** Exercise description **
The answer must consist of every line from the data that holds the string "touches".

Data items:
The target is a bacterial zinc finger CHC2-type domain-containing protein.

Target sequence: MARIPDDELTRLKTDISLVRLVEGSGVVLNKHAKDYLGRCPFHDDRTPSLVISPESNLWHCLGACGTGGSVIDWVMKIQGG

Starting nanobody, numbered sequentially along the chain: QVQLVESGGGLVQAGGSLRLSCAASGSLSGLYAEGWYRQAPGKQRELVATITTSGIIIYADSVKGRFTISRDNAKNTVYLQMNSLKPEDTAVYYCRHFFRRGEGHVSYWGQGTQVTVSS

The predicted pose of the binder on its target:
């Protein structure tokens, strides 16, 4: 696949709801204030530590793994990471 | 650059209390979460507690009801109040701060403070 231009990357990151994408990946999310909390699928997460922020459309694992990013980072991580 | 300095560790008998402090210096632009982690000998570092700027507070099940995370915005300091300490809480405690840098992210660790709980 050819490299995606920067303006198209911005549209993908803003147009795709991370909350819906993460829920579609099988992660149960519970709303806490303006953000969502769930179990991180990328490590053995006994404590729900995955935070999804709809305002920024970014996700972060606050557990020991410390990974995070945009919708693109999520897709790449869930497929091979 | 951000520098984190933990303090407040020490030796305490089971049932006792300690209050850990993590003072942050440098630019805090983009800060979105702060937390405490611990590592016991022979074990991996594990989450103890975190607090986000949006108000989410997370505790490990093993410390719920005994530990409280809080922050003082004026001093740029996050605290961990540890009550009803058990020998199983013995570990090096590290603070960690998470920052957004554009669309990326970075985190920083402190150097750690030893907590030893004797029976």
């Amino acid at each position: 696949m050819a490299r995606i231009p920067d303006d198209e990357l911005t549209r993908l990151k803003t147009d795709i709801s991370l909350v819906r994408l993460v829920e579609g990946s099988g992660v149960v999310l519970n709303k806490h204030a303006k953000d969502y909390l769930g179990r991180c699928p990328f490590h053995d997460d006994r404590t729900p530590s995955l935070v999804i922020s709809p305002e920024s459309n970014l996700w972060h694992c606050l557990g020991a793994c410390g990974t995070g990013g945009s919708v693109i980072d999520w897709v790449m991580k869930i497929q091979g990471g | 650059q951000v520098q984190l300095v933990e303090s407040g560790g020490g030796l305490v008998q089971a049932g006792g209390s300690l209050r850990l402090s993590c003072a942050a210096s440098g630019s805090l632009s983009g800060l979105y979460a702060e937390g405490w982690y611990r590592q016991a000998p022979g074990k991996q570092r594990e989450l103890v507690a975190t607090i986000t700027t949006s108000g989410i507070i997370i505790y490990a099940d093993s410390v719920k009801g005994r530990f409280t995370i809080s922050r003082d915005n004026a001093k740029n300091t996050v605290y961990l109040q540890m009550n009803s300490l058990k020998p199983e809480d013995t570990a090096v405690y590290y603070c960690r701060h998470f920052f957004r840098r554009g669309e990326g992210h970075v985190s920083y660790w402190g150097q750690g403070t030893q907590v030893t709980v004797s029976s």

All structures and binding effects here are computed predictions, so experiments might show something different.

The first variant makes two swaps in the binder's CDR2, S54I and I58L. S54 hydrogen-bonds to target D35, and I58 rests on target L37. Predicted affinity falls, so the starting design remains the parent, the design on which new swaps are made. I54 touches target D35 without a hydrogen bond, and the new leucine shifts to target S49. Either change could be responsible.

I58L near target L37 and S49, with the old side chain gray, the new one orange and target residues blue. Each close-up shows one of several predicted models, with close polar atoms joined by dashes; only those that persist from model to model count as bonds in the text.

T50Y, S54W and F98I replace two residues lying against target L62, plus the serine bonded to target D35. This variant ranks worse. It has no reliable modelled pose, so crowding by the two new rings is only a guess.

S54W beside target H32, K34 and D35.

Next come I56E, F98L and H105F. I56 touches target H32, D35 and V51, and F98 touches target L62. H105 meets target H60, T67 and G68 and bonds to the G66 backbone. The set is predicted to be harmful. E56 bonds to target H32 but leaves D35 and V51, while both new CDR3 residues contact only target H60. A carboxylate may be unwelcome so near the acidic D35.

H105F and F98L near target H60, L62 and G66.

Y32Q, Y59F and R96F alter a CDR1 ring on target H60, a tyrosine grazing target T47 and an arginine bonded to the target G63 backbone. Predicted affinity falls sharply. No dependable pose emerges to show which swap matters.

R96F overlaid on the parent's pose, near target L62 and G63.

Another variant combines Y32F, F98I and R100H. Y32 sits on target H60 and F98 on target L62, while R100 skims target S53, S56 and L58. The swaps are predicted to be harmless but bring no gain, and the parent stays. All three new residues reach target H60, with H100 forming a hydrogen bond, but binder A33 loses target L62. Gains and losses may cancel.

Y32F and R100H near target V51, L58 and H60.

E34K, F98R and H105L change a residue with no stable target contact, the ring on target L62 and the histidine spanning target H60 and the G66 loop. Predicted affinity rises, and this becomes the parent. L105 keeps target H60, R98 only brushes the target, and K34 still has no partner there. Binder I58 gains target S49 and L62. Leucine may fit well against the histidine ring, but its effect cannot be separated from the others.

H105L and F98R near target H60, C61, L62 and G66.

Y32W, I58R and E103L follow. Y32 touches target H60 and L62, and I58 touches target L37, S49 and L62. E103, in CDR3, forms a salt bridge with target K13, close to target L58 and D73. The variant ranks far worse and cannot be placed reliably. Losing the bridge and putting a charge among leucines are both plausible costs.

** Result of the exercise **
The first variant makes two swaps in the binder's CDR2, S54I and I58L. S54 hydrogen-bonds to target D35, and I58 rests on target L37. Predicted affinity falls, so the starting design remains the parent, the design on which new swaps are made. I54 touches target D35 without a hydrogen bond, and the new leucine shifts to target S49. Either change could be responsible.
Next come I56E, F98L and H105F. I56 touches target H32, D35 and V51, and F98 touches target L62. H105 meets target H60, T67 and G68 and bonds to the G66 backbone. The set is predicted to be harmful. E56 bonds to target H32 but leaves D35 and V51, while both new CDR3 residues contact only target H60. A carboxylate may be unwelcome so near the acidic D35.
Y32W, I58R and E103L follow. Y32 touches target H60 and L62, and I58 touches target L37, S49 and L62. E103, in CDR3, forms a salt bridge with target K13, close to target L58 and D73. The variant ranks far worse and cannot be placed reliably. Losing the bridge and putting a charge among leucines are both plausible costs.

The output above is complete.